Pertanyaan dan celetukan dari kawan-kawan saya yang baru mengikuti turnamen tahun ini cukup masuk akal. Hal yang sama saya tanyakan setahun yang lalu. Hasrat untuk menjadi juara dalam sebuah kompetisi adalah hal yang wajar, bukan? Namun kali kedua ini memberikan saya perspektif yang berbeda. Terutama setelah melihat permainan para juara di partai tunggal putra dan ganda putra yang hasil lengkapnya dapat dilihat di sini.
Pertarungan yang ketat dengan pukulan-pukulan yang dihasilkan dari latihan yang rutin, stamina yang prima, dan mental juara. Juara tunggal putra, Tyo (STEI 2011), yang juga juara di partai ganda putra, menyuguhkan permainan yang memang pantas disajikan oleh atlet tenis. Full stroke dan servis sambil loncat yang menguras tenaga seingat saya dilakukannya dari hari pertama pertandingan hingga memenangkan final. Luar biasa. Juara bertahan tahun lalu, Sandi Gunawan (TI 1993) hampir menang hingga skor sama 7-7. Tyo menutup set dengan kemenangan 9-7. Kami yang menyaksikan final hingga pukul 10 malam merasa puas dan tegang juga melihat keduanya saling kejar mengejar poin. Memang luar biasa.
Jadi, setelah turnamen terakhir ini, saya punya kesimpulan sederhana. Selama orang-orang dengan teknik permainan, stamina, dan mental juara yang prima masih berlaga di nomor yang kita ikut mendaftar di dalamnya, lupakan saja untuk menjadi juara. Kecuali kita berlatih layaknya atlet, yang tidak mungkin dilakukan sambil bekerja atau mengingat usia, membawa pulang piala di turnamen ini hanyalah mimpi. Keterbatasan fisik dan gap yang besar antara kita dan para juara cukup besar untuk diloncati dengan latihan di akhir pekan saja.
Eit, tapi bukan berarti kita kehilangan semangat. Tetaplah berlatih. Toh, momen seperti turnamen tersebut tidak mengejar kemenangan an sich. Ada silaturhami antar angkatan dan antar jurusan yang dibangun di dalamnya. Ada rasa kekeluargaan sebagai sesama alumni ITB yang membuat suasana dua hari tersebut juga terasa sebagai reuni.

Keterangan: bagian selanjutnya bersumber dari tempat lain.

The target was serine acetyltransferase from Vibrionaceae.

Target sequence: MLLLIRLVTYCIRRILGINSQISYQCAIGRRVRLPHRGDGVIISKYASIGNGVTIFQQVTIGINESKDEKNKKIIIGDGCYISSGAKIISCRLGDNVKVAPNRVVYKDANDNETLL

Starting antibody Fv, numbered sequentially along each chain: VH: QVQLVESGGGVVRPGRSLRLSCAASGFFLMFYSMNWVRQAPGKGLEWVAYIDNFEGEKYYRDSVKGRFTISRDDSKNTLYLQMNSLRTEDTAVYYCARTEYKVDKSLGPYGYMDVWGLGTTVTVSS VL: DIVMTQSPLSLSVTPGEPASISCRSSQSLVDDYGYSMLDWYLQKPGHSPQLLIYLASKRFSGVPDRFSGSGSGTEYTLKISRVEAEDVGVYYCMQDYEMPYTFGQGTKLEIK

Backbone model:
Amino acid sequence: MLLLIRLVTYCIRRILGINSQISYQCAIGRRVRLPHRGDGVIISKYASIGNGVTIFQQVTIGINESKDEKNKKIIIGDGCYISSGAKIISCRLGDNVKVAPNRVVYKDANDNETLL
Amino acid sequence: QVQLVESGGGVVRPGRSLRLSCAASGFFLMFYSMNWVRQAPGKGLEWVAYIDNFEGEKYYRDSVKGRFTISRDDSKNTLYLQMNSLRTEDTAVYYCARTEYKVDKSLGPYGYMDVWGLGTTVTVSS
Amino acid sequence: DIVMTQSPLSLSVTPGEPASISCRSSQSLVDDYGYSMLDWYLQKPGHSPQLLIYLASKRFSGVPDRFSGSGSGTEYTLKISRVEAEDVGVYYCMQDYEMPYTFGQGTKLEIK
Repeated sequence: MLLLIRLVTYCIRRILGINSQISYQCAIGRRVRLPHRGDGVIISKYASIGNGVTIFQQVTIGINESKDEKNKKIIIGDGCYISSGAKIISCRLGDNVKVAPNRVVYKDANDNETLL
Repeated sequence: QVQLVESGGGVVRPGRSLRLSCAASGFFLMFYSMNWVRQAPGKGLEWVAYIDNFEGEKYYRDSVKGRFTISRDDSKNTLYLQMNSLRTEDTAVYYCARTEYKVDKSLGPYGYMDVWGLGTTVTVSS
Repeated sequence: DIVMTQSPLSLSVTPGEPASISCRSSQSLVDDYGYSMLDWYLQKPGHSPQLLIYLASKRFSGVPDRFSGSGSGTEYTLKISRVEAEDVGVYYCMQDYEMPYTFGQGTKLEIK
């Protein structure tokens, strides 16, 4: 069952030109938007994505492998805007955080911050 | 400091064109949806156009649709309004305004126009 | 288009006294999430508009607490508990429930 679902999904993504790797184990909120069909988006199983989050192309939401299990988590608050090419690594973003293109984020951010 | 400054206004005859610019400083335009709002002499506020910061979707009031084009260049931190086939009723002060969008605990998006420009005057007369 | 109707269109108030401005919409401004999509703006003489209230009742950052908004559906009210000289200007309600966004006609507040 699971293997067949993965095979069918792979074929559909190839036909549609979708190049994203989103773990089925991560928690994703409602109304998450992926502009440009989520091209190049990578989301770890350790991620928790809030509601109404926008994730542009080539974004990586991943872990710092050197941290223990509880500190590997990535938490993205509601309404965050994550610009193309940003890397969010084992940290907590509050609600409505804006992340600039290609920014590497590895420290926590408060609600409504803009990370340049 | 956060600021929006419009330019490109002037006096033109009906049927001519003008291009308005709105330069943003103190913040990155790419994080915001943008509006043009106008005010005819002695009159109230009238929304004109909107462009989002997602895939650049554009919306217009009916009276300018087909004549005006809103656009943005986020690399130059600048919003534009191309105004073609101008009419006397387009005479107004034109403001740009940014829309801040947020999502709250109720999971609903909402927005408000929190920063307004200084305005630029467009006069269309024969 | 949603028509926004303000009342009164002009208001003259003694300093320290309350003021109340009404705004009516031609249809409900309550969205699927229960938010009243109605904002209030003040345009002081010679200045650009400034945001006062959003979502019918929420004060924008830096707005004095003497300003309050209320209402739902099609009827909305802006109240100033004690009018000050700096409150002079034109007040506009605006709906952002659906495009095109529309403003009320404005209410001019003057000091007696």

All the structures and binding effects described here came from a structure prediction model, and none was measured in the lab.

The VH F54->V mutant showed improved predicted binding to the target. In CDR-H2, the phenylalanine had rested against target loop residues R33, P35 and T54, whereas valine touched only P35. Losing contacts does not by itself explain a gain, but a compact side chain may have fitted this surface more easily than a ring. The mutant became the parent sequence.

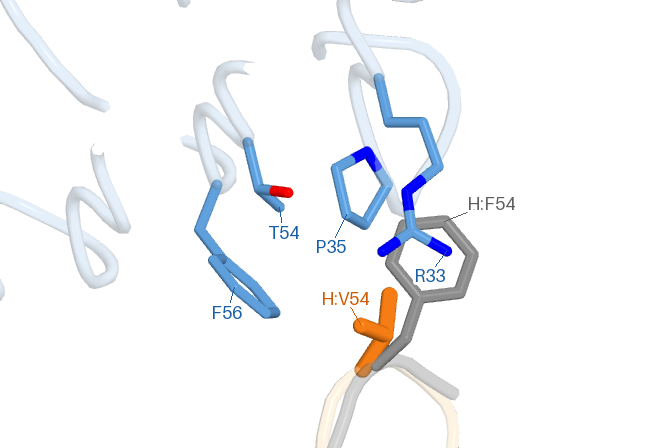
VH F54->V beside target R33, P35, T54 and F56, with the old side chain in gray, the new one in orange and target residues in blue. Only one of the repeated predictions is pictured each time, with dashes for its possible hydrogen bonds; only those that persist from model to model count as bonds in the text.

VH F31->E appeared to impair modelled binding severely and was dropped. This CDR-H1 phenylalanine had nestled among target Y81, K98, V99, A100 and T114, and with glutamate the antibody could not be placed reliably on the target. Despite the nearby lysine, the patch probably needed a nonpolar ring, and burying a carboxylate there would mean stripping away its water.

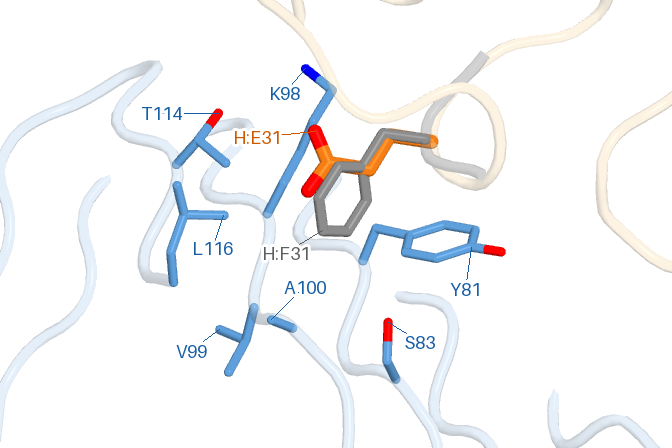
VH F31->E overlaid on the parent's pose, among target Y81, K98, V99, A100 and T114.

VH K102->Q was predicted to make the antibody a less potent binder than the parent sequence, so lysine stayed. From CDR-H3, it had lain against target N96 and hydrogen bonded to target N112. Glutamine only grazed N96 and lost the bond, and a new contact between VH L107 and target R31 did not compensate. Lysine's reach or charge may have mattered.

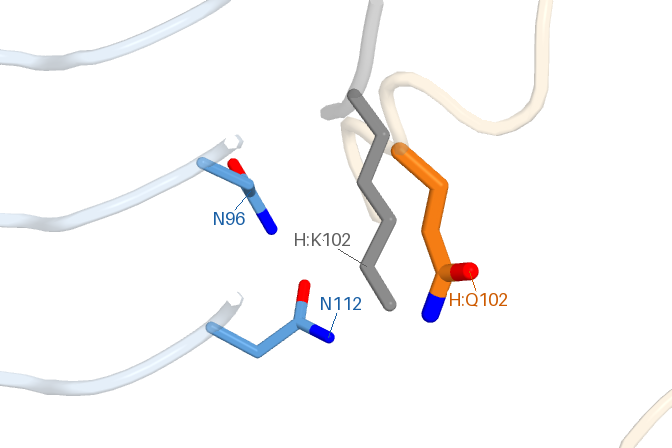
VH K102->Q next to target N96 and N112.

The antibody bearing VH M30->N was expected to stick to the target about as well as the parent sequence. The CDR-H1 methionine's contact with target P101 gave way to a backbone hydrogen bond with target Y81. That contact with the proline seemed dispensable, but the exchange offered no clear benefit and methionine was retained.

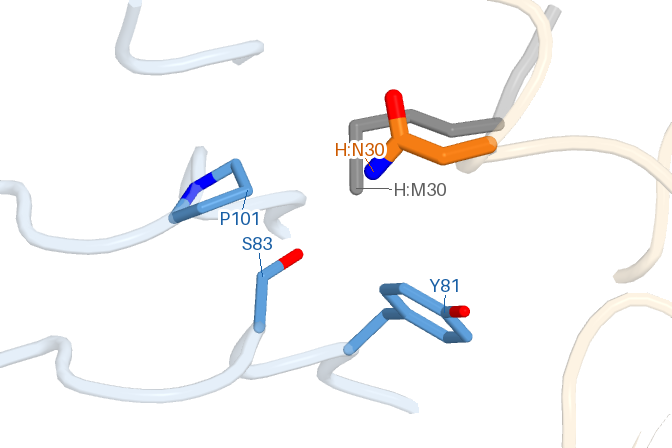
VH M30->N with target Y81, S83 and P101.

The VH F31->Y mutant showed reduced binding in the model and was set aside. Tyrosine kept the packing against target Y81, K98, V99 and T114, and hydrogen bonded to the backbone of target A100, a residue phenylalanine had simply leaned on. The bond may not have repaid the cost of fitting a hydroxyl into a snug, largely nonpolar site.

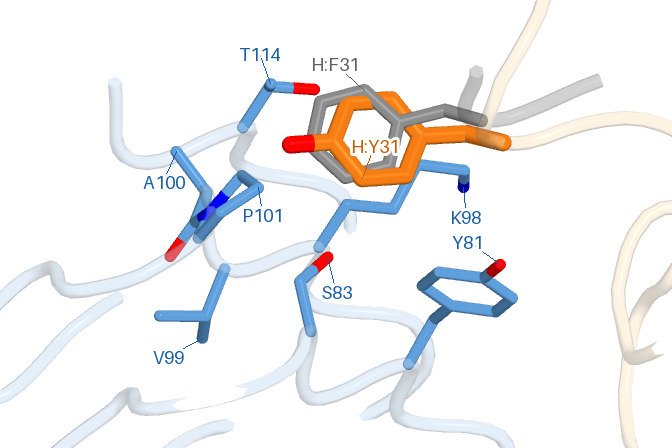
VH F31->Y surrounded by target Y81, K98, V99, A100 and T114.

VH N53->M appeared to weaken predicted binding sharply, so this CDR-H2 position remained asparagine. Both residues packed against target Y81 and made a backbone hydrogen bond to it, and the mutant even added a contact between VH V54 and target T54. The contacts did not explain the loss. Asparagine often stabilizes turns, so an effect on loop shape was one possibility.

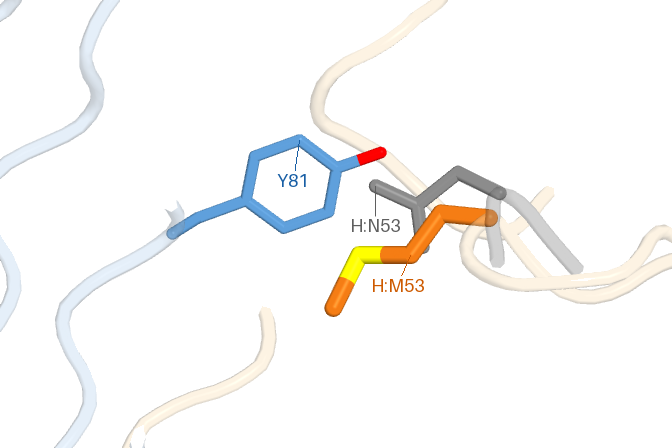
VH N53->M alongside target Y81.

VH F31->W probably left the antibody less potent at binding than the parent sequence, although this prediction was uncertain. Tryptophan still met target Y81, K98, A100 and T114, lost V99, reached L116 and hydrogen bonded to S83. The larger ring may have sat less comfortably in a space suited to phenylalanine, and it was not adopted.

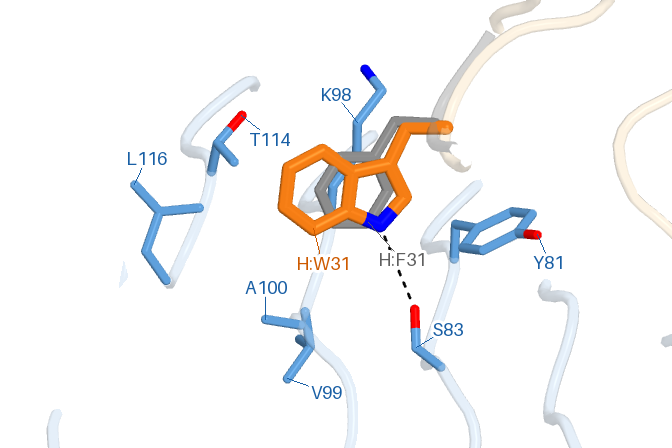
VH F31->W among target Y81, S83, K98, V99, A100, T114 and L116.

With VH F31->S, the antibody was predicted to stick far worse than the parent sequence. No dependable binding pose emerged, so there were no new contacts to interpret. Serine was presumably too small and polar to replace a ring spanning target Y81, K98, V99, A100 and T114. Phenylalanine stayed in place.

Walaupun tanpa piala, setidaknya saya tidak pulang dengan tangan hampa. Tidak dapat tiket PP ke Amsterdam, memang, ataupun iPad 3, melainkan door prize aksesoris tenis. Alhamdulillah, lumayan
Well, sampai jumpa di turnamen tahun depan. Targetnya sederhana: maju ke babak yang lebih dekat ke final daripada tahun ini Salam olahraga!